Start at the first line below and write out everything verbatim except the pictures.
== Records for processing
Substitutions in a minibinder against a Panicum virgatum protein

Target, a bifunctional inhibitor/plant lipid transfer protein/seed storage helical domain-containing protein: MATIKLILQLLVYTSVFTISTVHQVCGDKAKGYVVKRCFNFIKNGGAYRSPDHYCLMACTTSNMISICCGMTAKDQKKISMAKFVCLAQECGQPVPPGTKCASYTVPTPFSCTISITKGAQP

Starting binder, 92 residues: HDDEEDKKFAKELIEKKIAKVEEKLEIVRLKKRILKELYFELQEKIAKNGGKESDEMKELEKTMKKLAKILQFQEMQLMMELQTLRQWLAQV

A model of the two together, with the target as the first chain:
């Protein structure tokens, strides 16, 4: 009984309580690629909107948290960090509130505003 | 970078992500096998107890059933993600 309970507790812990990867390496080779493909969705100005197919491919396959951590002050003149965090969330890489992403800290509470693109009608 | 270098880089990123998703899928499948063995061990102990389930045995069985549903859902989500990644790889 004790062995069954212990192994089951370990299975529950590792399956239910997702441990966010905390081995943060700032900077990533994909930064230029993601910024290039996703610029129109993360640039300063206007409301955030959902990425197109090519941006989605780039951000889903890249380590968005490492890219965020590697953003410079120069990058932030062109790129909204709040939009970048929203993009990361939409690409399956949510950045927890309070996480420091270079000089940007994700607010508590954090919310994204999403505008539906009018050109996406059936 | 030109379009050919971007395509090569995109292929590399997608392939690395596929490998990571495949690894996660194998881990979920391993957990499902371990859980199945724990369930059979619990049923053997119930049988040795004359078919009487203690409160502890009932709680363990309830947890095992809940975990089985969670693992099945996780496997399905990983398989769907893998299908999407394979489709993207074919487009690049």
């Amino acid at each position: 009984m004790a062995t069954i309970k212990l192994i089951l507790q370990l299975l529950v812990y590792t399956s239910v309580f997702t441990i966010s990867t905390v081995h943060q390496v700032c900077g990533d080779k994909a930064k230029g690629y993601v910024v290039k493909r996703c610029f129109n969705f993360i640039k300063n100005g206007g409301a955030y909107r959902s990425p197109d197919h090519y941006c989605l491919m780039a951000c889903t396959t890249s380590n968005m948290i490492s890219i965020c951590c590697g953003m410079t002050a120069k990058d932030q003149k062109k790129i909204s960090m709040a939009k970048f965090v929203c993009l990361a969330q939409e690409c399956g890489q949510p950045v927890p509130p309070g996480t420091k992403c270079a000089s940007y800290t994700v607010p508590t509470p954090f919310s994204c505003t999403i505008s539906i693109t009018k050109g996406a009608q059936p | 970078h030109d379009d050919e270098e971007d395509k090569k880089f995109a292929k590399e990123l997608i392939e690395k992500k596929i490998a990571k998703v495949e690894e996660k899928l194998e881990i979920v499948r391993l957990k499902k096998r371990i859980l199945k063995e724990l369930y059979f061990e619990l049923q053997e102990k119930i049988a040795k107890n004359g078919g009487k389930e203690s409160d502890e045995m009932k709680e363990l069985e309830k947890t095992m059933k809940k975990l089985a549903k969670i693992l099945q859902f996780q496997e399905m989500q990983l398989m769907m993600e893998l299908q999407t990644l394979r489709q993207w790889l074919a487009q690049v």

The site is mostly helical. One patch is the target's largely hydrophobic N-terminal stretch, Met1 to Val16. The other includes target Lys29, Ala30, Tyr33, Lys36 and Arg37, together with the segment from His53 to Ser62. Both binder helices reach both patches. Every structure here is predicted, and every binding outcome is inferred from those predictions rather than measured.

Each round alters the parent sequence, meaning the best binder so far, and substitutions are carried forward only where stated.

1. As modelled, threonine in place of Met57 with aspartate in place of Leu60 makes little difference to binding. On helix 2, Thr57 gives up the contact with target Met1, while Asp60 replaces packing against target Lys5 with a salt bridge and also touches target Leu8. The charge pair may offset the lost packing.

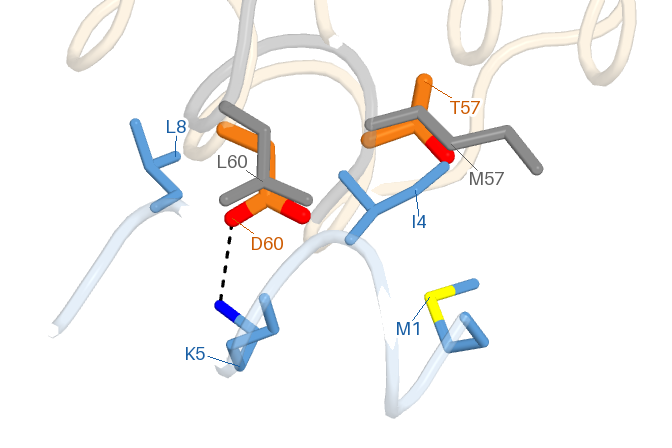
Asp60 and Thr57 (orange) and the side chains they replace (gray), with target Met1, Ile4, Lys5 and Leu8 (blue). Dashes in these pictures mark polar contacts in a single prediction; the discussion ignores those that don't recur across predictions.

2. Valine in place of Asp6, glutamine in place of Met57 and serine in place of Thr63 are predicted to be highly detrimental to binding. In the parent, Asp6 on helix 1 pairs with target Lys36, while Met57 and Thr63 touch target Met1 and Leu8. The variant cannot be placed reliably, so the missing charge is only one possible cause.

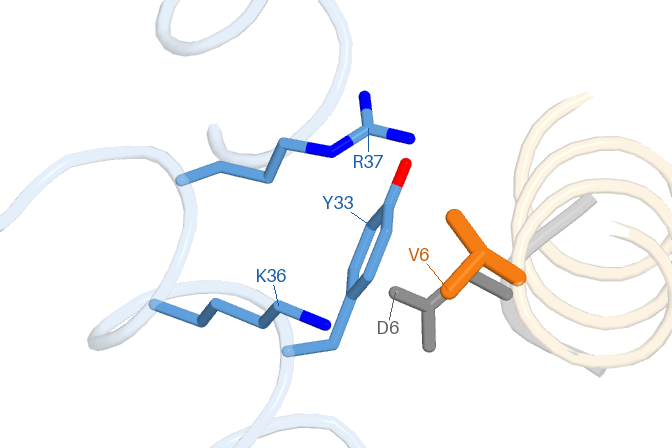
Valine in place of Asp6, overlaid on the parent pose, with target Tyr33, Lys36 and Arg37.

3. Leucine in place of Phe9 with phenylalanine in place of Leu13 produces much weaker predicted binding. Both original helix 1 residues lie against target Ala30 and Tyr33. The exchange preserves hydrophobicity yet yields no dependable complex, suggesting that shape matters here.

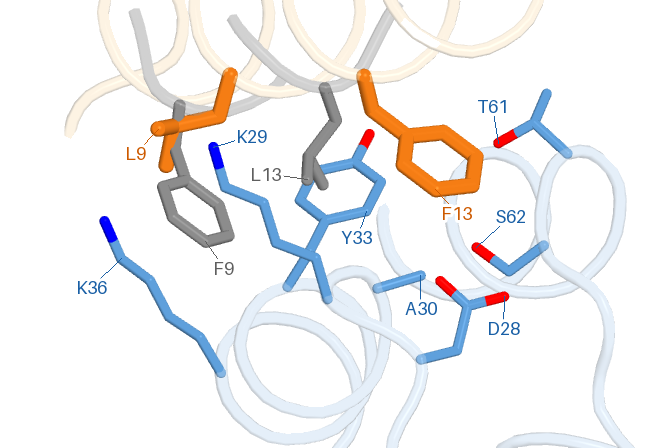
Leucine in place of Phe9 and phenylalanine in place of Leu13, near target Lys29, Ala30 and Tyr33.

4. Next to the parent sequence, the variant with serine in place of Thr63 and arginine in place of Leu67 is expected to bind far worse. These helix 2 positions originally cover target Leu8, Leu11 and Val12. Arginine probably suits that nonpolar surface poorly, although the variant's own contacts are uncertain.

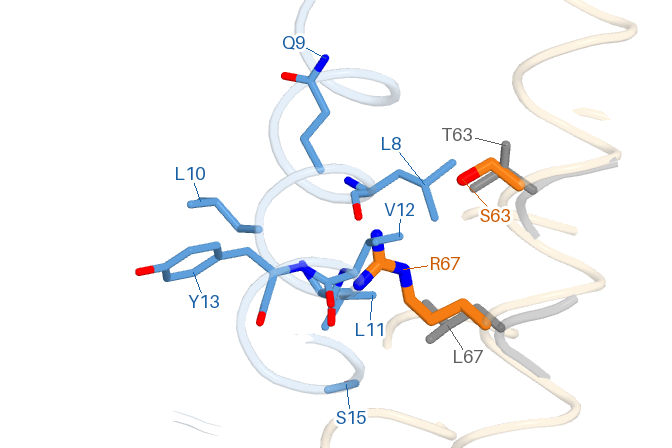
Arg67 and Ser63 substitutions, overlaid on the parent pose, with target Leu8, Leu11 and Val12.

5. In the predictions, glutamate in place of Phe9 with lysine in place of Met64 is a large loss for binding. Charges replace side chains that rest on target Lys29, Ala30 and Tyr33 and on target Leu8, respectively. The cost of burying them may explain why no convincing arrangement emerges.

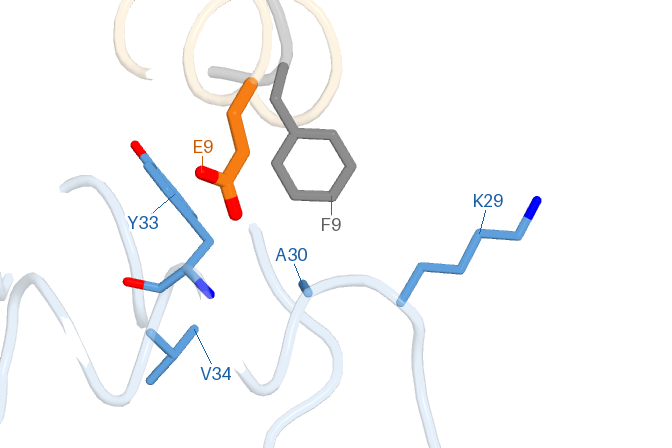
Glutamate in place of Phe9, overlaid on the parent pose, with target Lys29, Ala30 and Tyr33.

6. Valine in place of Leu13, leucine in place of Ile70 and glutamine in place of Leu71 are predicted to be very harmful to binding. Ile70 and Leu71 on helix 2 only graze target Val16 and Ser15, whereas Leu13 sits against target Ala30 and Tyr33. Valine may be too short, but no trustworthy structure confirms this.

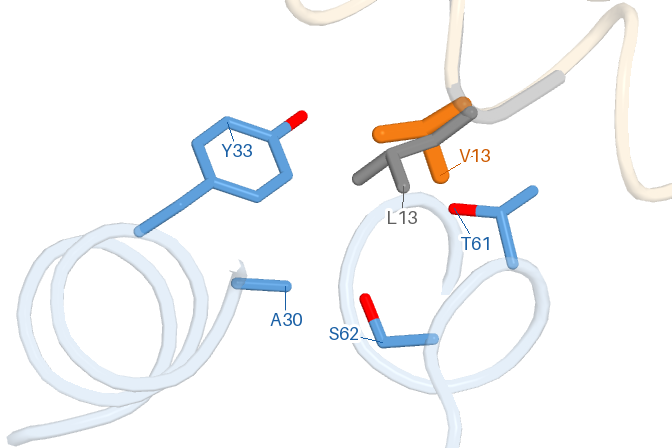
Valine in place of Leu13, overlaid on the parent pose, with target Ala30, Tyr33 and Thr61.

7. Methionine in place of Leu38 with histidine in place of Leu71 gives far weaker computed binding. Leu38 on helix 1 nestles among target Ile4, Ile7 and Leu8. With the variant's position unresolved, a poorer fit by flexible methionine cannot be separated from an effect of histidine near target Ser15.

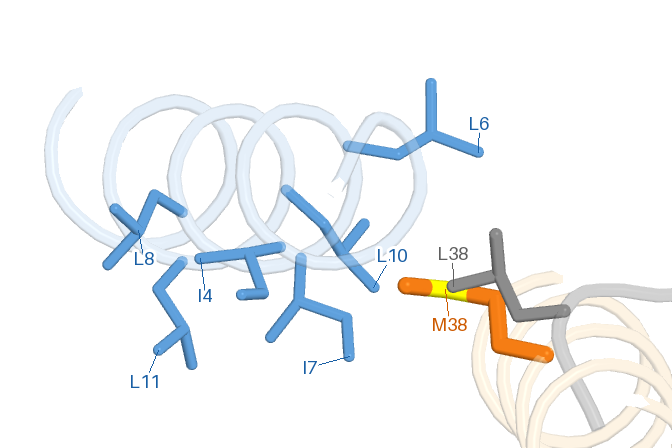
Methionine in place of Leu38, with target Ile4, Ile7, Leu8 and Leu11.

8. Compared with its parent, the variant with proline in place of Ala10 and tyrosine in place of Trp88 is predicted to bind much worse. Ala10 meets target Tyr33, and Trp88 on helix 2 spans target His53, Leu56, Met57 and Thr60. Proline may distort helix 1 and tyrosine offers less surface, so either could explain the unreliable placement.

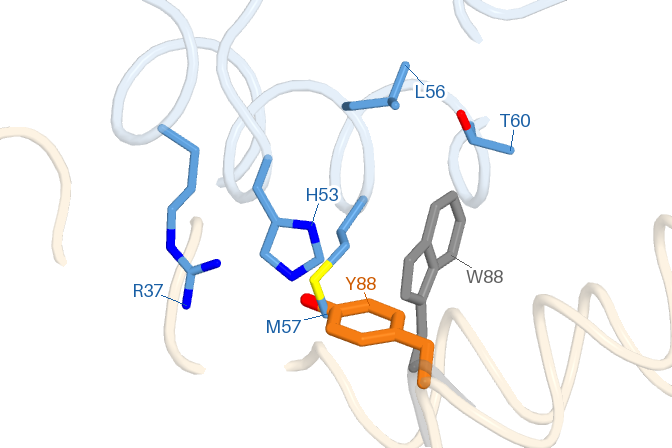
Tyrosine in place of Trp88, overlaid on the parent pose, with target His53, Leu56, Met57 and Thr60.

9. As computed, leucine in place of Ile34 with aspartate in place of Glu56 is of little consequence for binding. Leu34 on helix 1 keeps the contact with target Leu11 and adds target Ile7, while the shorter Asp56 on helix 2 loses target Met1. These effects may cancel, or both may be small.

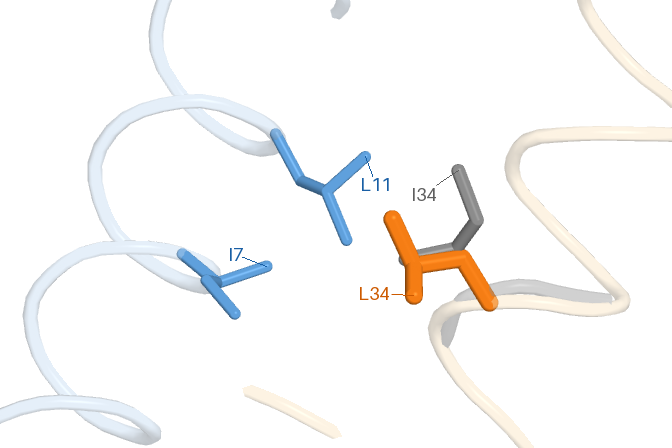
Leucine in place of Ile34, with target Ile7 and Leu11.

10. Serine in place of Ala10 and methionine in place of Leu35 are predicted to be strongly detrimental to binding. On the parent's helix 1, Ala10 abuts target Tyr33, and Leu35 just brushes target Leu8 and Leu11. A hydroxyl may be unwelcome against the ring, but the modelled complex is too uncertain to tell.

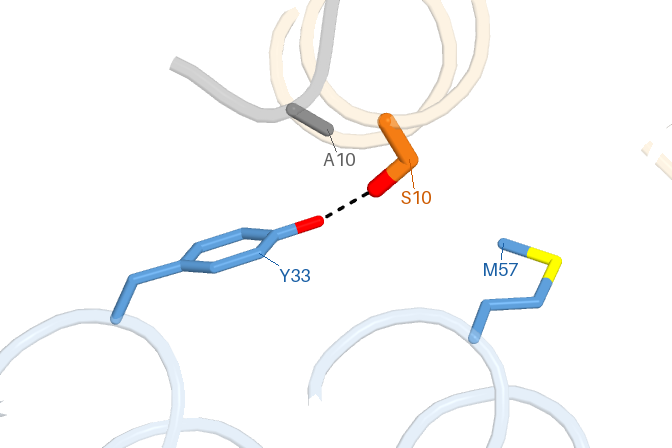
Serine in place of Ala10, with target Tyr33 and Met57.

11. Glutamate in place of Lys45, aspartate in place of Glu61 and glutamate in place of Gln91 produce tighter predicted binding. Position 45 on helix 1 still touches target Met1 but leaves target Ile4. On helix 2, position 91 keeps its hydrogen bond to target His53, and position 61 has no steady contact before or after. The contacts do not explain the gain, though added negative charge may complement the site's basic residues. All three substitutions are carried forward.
====
• **Answer to the exercise**
Substitutions in a minibinder against a Panicum virgatum protein

Target, a bifunctional inhibitor/plant lipid transfer protein/seed storage helical domain-containing protein: MATIKLILQLLVYTSVFTISTVHQVCGDKAKGYVVKRCFNFIKNGGAYRSPDHYCLMACTTSNMISICCGMTAKDQKKISMAKFVCLAQECGQPVPPGTKCASYTVPTPFSCTISITKGAQP

Starting binder, 92 residues: HDDEEDKKFAKELIEKKIAKVEEKLEIVRLKKRILKELYFELQEKIAKNGGKESDEMKELEKTMKKLAKILQFQEMQLMMELQTLRQWLAQV

A model of the two together, with the target as the first chain:
């Protein structure tokens, strides 16, 4: 009984309580690629909107948290960090509130505003 | 970078992500096998107890059933993600 309970507790812990990867390496080779493909969705100005197919491919396959951590002050003149965090969330890489992403800290509470693109009608 | 270098880089990123998703899928499948063995061990102990389930045995069985549903859902989500990644790889 004790062995069954212990192994089951370990299975529950590792399956239910997702441990966010905390081995943060700032900077990533994909930064230029993601910024290039996703610029129109993360640039300063206007409301955030959902990425197109090519941006989605780039951000889903890249380590968005490492890219965020590697953003410079120069990058932030062109790129909204709040939009970048929203993009990361939409690409399956949510950045927890309070996480420091270079000089940007994700607010508590954090919310994204999403505008539906009018050109996406059936 | 030109379009050919971007395509090569995109292929590399997608392939690395596929490998990571495949690894996660194998881990979920391993957990499902371990859980199945724990369930059979619990049923053997119930049988040795004359078919009487203690409160502890009932709680363990309830947890095992809940975990089985969670693992099945996780496997399905990983398989769907893998299908999407394979489709993207074919487009690049």
């Amino acid at each position: 009984m004790a062995t069954i309970k212990l192994i089951l507790q370990l299975l529950v812990y590792t399956s239910v309580f997702t441990i966010s990867t905390v081995h943060q390496v700032c900077g990533d080779k994909a930064k230029g690629y993601v910024v290039k493909r996703c610029f129109n969705f993360i640039k300063n100005g206007g409301a955030y909107r959902s990425p197109d197919h090519y941006c989605l491919m780039a951000c889903t396959t890249s380590n968005m948290i490492s890219i965020c951590c590697g953003m410079t002050a120069k990058d932030q003149k062109k790129i909204s960090m709040a939009k970048f965090v929203c993009l990361a969330q939409e690409c399956g890489q949510p950045v927890p509130p309070g996480t420091k992403c270079a000089s940007y800290t994700v607010p508590t509470p954090f919310s994204c505003t999403i505008s539906i693109t009018k050109g996406a009608q059936p | 970078h030109d379009d050919e270098e971007d395509k090569k880089f995109a292929k590399e990123l997608i392939e690395k992500k596929i490998a990571k998703v495949e690894e996660k899928l194998e881990i979920v499948r391993l957990k499902k096998r371990i859980l199945k063995e724990l369930y059979f061990e619990l049923q053997e102990k119930i049988a040795k107890n004359g078919g009487k389930e203690s409160d502890e045995m009932k709680e363990l069985e309830k947890t095992m059933k809940k975990l089985a549903k969670i693992l099945q859902f996780q496997e399905m989500q990983l398989m769907m993600e893998l299908q999407t990644l394979r489709q993207w790889l074919a487009q690049v």

The site is mostly helical. One patch is the target's largely hydrophobic N-terminal stretch, Met1 to Val16. The other includes target Lys29, Ala30, Tyr33, Lys36 and Arg37, together with the segment from His53 to Ser62. Both binder helices reach both patches. Every structure here is predicted, and every binding outcome is inferred from those predictions rather than measured.

Each round alters the parent sequence, meaning the best binder so far, and substitutions are carried forward only where stated.

1. As modelled, threonine in place of Met57 with aspartate in place of Leu60 makes little difference to binding. On helix 2, Thr57 gives up the contact with target Met1, while Asp60 replaces packing against target Lys5 with a salt bridge and also touches target Leu8. The charge pair may offset the lost packing.

Asp60 and Thr57 (orange) and the side chains they replace (gray), with target Met1, Ile4, Lys5 and Leu8 (blue). Dashes in these pictures mark polar contacts in a single prediction; the discussion ignores those that don't recur across predictions.

2. Valine in place of Asp6, glutamine in place of Met57 and serine in place of Thr63 are predicted to be highly detrimental to binding. In the parent, Asp6 on helix 1 pairs with target Lys36, while Met57 and Thr63 touch target Met1 and Leu8. The variant cannot be placed reliably, so the missing charge is only one possible cause.

Valine in place of Asp6, overlaid on the parent pose, with target Tyr33, Lys36 and Arg37.

3. Leucine in place of Phe9 with phenylalanine in place of Leu13 produces much weaker predicted binding. Both original helix 1 residues lie against target Ala30 and Tyr33. The exchange preserves hydrophobicity yet yields no dependable complex, suggesting that shape matters here.

Leucine in place of Phe9 and phenylalanine in place of Leu13, near target Lys29, Ala30 and Tyr33.

4. Next to the parent sequence, the variant with serine in place of Thr63 and arginine in place of Leu67 is expected to bind far worse. These helix 2 positions originally cover target Leu8, Leu11 and Val12. Arginine probably suits that nonpolar surface poorly, although the variant's own contacts are uncertain.

Arg67 and Ser63 substitutions, overlaid on the parent pose, with target Leu8, Leu11 and Val12.

5. In the predictions, glutamate in place of Phe9 with lysine in place of Met64 is a large loss for binding. Charges replace side chains that rest on target Lys29, Ala30 and Tyr33 and on target Leu8, respectively. The cost of burying them may explain why no convincing arrangement emerges.

Glutamate in place of Phe9, overlaid on the parent pose, with target Lys29, Ala30 and Tyr33.

6. Valine in place of Leu13, leucine in place of Ile70 and glutamine in place of Leu71 are predicted to be very harmful to binding. Ile70 and Leu71 on helix 2 only graze target Val16 and Ser15, whereas Leu13 sits against target Ala30 and Tyr33. Valine may be too short, but no trustworthy structure confirms this.

Valine in place of Leu13, overlaid on the parent pose, with target Ala30, Tyr33 and Thr61.

7. Methionine in place of Leu38 with histidine in place of Leu71 gives far weaker computed binding. Leu38 on helix 1 nestles among target Ile4, Ile7 and Leu8. With the variant's position unresolved, a poorer fit by flexible methionine cannot be separated from an effect of histidine near target Ser15.

Methionine in place of Leu38, with target Ile4, Ile7, Leu8 and Leu11.

8. Compared with its parent, the variant with proline in place of Ala10 and tyrosine in place of Trp88 is predicted to bind much worse. Ala10 meets target Tyr33, and Trp88 on helix 2 spans target His53, Leu56, Met57 and Thr60. Proline may distort helix 1 and tyrosine offers less surface, so either could explain the unreliable placement.

Tyrosine in place of Trp88, overlaid on the parent pose, with target His53, Leu56, Met57 and Thr60.

9. As computed, leucine in place of Ile34 with aspartate in place of Glu56 is of little consequence for binding. Leu34 on helix 1 keeps the contact with target Leu11 and adds target Ile7, while the shorter Asp56 on helix 2 loses target Met1. These effects may cancel, or both may be small.

Leucine in place of Ile34, with target Ile7 and Leu11.

10. Serine in place of Ala10 and methionine in place of Leu35 are predicted to be strongly detrimental to binding. On the parent's helix 1, Ala10 abuts target Tyr33, and Leu35 just brushes target Leu8 and Leu11. A hydroxyl may be unwelcome against the ring, but the modelled complex is too uncertain to tell.

Serine in place of Ala10, with target Tyr33 and Met57.

11. Glutamate in place of Lys45, aspartate in place of Glu61 and glutamate in place of Gln91 produce tighter predicted binding. Position 45 on helix 1 still touches target Met1 but leaves target Ile4. On helix 2, position 91 keeps its hydrogen bond to target His53, and position 61 has no steady contact before or after. The contacts do not explain the gain, though added negative charge may complement the site's basic residues. All three substitutions are carried forward.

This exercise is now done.